FIG. 2 is a conceptual diagram of a dry etching method according to the present invention, which shows a process of transferring a pattern of an upper layer resist to a lower layer resist by oxygen reactive ion etching to form a pattern having a high aspect ratio.

[Explanation of symbols]

1: Silicon-containing polymer material such as polysilane, 2: Silicon atom, 3: Ionizing radiation, 4: Silicon dangling bond, 5: Oxygen gas plasma, 6: Oxidized silicon-containing polymer material, 7: Upper layer Resist pattern,
8: Lower layer resist, 9: Silicon substrate, 10: Soft X-ray with wavelength of 4.5 nm to 20 nm and intensity of 0.1 W / cm ² , 11: Pattern of upper layer resist in which bond of silicon atom is broken, 12: Oxygen gas plasma, 13: pattern of oxidized upper layer resist, 14: pattern formed on lower layer resist by reactive ion etching.

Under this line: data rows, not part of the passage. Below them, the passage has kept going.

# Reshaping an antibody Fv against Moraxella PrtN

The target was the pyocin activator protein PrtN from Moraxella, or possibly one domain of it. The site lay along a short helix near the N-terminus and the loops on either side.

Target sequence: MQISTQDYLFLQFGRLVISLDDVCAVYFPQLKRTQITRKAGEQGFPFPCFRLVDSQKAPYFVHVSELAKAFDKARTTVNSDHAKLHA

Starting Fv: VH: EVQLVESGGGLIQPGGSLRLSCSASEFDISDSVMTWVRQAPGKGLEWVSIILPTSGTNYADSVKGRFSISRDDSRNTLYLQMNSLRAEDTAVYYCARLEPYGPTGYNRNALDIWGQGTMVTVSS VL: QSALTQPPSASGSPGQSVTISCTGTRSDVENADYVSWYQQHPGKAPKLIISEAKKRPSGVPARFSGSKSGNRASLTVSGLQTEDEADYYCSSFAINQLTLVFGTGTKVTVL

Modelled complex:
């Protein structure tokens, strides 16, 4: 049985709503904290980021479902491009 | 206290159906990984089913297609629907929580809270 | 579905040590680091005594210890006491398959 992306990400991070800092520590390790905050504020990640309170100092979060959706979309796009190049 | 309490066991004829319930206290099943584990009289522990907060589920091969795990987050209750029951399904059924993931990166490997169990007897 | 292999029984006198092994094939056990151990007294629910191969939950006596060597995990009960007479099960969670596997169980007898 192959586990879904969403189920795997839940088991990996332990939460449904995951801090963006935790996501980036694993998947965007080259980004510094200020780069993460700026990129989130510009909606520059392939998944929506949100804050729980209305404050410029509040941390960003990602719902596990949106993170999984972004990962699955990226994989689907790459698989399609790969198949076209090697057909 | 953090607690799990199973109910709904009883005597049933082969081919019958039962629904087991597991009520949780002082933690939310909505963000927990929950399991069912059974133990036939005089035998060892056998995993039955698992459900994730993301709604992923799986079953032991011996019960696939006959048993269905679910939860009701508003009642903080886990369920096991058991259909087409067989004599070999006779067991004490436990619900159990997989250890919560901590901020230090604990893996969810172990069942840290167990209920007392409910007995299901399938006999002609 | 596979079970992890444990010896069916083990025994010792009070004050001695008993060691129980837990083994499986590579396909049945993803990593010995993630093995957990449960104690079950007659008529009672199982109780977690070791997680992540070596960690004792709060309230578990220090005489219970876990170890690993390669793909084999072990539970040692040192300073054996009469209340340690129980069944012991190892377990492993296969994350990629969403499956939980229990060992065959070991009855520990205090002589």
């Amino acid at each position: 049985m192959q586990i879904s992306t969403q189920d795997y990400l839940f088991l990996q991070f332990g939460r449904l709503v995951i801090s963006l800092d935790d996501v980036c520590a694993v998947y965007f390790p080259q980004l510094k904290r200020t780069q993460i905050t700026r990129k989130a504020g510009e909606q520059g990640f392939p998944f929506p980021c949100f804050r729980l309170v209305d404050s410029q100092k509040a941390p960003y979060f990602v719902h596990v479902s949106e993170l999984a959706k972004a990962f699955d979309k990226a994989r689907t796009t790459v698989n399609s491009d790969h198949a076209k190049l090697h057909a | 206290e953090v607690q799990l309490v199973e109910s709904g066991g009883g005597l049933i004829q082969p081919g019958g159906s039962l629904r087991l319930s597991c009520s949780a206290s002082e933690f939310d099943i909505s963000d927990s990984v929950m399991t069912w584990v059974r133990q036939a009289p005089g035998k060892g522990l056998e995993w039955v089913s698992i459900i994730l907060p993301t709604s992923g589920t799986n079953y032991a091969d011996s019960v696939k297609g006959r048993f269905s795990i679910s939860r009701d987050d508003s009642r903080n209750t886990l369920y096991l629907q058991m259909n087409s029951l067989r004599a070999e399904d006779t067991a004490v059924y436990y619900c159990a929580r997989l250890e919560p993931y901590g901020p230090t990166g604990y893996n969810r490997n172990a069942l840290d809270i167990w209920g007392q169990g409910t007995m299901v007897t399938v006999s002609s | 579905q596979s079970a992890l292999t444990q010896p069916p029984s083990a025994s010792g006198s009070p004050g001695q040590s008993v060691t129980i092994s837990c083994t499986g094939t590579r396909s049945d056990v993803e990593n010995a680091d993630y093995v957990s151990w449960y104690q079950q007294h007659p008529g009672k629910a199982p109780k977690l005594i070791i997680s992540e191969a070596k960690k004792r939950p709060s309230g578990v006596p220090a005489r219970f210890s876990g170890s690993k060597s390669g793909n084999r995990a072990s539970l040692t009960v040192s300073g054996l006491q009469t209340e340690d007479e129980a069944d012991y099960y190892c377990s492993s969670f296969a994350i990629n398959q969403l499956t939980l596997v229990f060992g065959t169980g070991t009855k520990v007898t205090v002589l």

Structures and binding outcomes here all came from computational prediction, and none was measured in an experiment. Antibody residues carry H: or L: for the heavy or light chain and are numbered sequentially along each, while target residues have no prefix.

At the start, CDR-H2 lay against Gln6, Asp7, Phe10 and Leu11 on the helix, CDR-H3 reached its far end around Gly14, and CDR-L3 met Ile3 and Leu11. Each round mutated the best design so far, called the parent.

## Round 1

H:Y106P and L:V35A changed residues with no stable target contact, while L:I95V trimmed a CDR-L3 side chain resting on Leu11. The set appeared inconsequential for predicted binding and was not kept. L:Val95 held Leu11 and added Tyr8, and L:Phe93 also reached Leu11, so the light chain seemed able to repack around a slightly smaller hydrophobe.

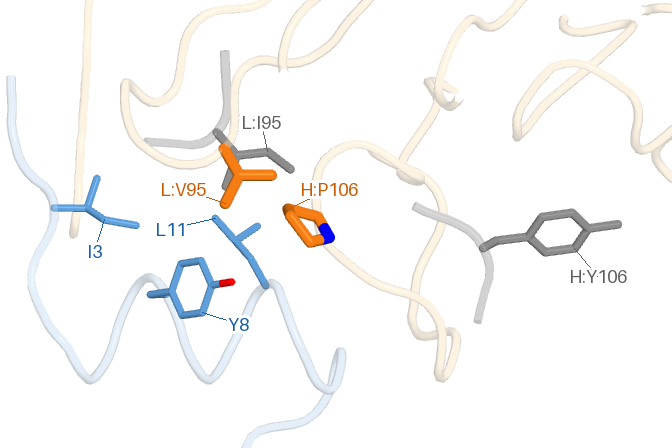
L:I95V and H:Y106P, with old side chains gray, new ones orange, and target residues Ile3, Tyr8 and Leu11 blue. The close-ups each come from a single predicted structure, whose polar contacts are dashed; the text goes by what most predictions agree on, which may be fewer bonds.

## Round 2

 ─────────────────────────────────────────────────── ─── Continuation of the front page (72) Inventor Taro Ogawa 1-280 Higashi Koikekubo, Kokubunji, Tokyo Inside Hitachi Central Research Laboratory (72) Inventor Takashi Soga 1-280 Higashi Koikeku, Kokubunji, Tokyo Hitachi, Ltd. Central Research Laboratory (72) Inventor Eiji Takeda 1-280, Higashi Koikekubo, Kokubunji, Tokyo Central Research Laboratory, Hitachi, Ltd. (72) Inventor Hiroaki Tachibana 1-1, East Higashi, Tsukuba-shi, Ibaraki Industrial Technology Research Institute In-house (72) Inventor Mutsura Matsumoto, 1-1, Higashi 1-1 Tsukuba, Ibaraki Prefecture Institute of Industrial Science and Technology

Claims (3)

[Claims] 1. A desired pattern is formed on a silicon-containing resist film, and the resist pattern is used as a mask.
In the dry etching method for processing the lower layer resist or substrate by oxygen reactive ion etching, prior to oxygen reactive ion etching, ionizing radiation is partially or entirely irradiated and the atoms constituting the resist molecule are irradiated in the irradiated portion. A dry etching method characterized by promoting the oxidation of silicon in a resist pattern to improve the resistance of the resist pattern to dry etching in the subsequent oxygen-reactive ion etching by breaking the bond between the two. 2. The dry etching method according to claim 1, wherein the silicon-containing resist film is a silicon compound, polysilane, a polysilane derivative having a silicon-silicon bond in the main chain, or a polysilane / sulfone copolymer. A dry etching method using a polyolefin or polymethylmethacrylate having a silyl group introduced into a side chain. 3. A dry etching method according to any one of claims 1 to 2, wherein the bond of silicon atoms is efficiently cut by selecting the wavelength of ionizing radiation. Etching method.